Watch out: here comes another 'reform'

August 13, 1998
Issue 

Watch out: here comes another 'reform'

We've had years of economic "reform" — deregulation and privatisation to benefit big business at the expense of the rest of us. We've had workplace "reform" — restrictions on workers' rights to organise and to extend solidarity. The government and business are now trying to push taxation "reform" — a GST — so that ordinary people can pay an even larger share of the taxes that big business and the wealthy ought to pay but don't.

And now politicians and the media have started pushing parliamentary or electoral "reform". It is just as reactionary a project as the earlier "reforms". The aim is to reduce even further the already limited control voters have over politicians, to deny any parliamentary voice to smaller parties and to ensure that parliaments are an unbreakable Coalition-Labor duopoly.

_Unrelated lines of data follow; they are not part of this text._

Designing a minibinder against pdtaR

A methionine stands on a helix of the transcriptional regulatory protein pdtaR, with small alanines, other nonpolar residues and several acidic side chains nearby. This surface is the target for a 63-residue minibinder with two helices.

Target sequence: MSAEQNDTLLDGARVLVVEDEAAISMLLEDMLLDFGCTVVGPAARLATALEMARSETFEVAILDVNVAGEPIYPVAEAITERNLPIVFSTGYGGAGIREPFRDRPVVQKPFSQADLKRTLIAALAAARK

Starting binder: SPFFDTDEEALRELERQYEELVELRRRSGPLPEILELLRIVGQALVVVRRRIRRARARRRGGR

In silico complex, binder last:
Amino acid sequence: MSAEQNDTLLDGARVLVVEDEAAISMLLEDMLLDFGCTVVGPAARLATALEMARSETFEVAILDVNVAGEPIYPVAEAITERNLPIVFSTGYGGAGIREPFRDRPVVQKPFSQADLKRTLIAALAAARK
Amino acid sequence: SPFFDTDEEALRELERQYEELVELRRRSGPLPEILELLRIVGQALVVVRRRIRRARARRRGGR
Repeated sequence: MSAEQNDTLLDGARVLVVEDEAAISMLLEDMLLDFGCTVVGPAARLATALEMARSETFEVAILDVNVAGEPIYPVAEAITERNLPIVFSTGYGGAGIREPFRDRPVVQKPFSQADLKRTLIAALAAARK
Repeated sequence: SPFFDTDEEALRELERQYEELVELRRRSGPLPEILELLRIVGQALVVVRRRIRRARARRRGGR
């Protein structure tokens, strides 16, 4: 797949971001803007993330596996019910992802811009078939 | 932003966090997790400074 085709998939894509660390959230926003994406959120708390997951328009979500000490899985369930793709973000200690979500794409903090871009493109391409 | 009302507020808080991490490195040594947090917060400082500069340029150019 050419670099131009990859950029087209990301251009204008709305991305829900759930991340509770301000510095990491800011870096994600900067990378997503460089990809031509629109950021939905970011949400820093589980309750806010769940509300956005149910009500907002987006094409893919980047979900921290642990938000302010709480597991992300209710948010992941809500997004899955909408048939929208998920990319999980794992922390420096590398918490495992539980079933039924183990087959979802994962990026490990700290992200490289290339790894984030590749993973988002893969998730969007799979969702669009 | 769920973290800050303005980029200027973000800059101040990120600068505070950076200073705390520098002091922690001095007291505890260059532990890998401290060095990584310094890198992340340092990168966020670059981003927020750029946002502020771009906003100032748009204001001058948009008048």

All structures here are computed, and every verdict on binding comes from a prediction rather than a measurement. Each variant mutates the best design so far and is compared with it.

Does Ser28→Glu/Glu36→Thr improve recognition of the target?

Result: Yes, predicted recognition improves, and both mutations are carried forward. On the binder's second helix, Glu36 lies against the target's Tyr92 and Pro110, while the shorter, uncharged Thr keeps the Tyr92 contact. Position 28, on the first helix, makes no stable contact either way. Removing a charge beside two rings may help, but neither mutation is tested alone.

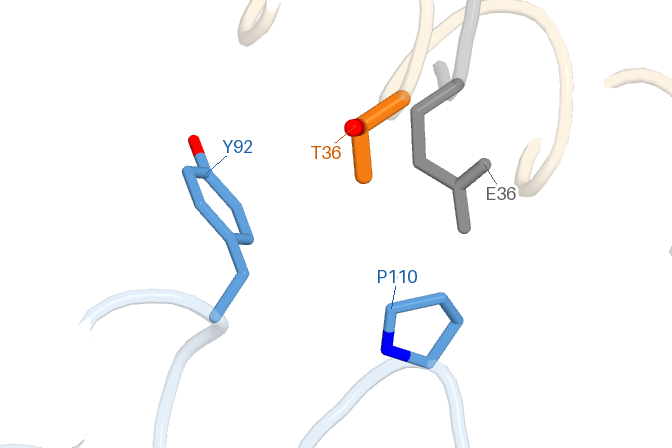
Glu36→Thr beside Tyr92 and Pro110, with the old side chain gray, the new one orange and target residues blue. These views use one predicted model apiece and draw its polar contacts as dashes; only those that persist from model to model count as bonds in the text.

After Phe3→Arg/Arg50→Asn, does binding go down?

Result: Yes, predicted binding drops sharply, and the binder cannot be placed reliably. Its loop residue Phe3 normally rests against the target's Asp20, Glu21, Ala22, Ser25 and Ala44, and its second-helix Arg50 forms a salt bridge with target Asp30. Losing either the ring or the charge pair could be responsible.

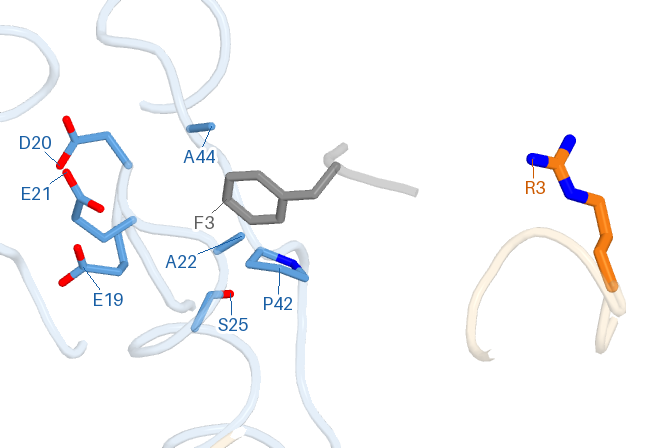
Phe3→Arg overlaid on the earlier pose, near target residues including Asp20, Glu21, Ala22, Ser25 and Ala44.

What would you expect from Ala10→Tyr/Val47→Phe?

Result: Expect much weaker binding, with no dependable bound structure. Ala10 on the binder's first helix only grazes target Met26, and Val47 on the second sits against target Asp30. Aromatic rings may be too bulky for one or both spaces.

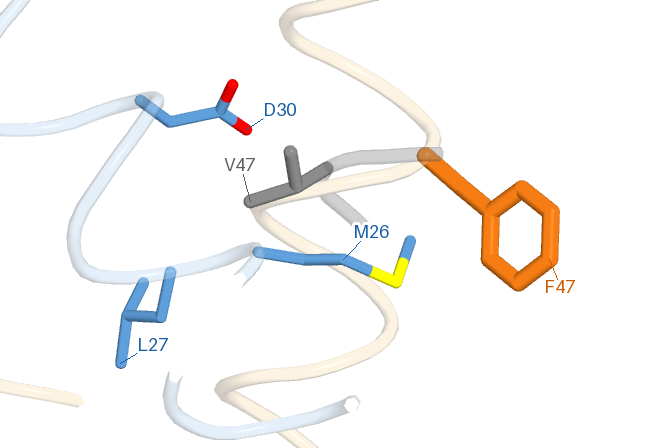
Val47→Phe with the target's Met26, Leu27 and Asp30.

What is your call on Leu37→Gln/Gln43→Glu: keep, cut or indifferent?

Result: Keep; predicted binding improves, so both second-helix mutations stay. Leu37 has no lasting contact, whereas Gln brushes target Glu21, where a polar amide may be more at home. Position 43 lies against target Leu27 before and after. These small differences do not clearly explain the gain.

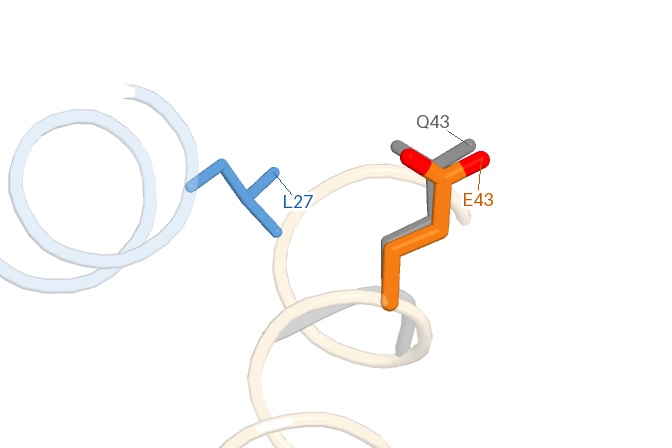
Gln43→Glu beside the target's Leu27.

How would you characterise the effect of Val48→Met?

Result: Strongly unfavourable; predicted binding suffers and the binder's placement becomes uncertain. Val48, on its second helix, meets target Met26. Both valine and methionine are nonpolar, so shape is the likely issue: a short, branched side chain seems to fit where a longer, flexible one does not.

Entrenching the duopoly has already begun in Tasmania, where Labor and Liberals combined to rush through a reduction in the number of MPs, in the hope of sharply reducing the chances of a candidate from the Greens or any other smaller party being elected.

In federal politics, the main focus of the "reformers" is the Senate. The constant complaint here is that a "minority" holds the balance of power in the Senate and frustrates the government's program.

Thus Greg Sheridan, the Australian's foreign editor, wrote on June 30: "The voting system for the Senate means no government — Labor or Coalition — can implement its program". Andrew Robb, former federal director of the Liberal Party, wailed in his July 28 Bulletin column: "It is absurd that the Howard government should receive a near-record result in 1996 ... only to be confronted by a hostile and calculating Senate which has proceeded for two-and-a-half years in blocking, delaying and watering down decision after decision."

In reality, the complainants' problem is not the voting system, but voters who don't vote the way the "reformers" think they should. The government has a minority of senators because it received a minority of votes in the last election. In fact, because only half the Senate was elected in 1996, the government's representation is slightly better than its vote: it received 45.6% of the Senate votes cast and has 48.7% of the senators.

What is absurd — and undemocratic — is that the Coalition received less than half of House of Representatives first-preference votes (46.8%) in March 1996, but ended up with almost two-thirds of the seats. It would be a real democratic reform to change the voting system for the House of Representatives so that parties were represented in proportion to their vote.

But democracy is the last concern of the parliamentary "reformers". Their intention is to ensure that whichever half of the duopoly holds government can impose its policies regardless of how little support those policies have.

Thus former Liberal leader John Hewson, writing in the Financial Review, calls for reducing the number of senators. As in Tasmania, the effect would be to increase the likelihood of the duopoly gaining representation without having to increase their voter support. (In a half-Senate election for six senators, the duopoly can take all seats with 85.7% of the vote; in an election for five senators, they can take all seats with 83.3%.)

Other equally anti-democratic proposals are being canvassed. Greg Sheridan, for example, proposes less frequent elections. His argument is unusually forthright: fewer elections would increase public respect for politicians, because the politicians wouldn't have to lie to the voters as often!

In some cases, the electoral "reformers" are trying to give their schemes a progressive tinge by presenting them as a way of preventing One Nation from gaining the balance of power in the Senate. No-one should be fooled. It is largely the effects of the earlier, equally reactionary "reforms" that have boosted One Nation's vote. Anti-democratic manoeuvres will aid Hansonism, not defeat it.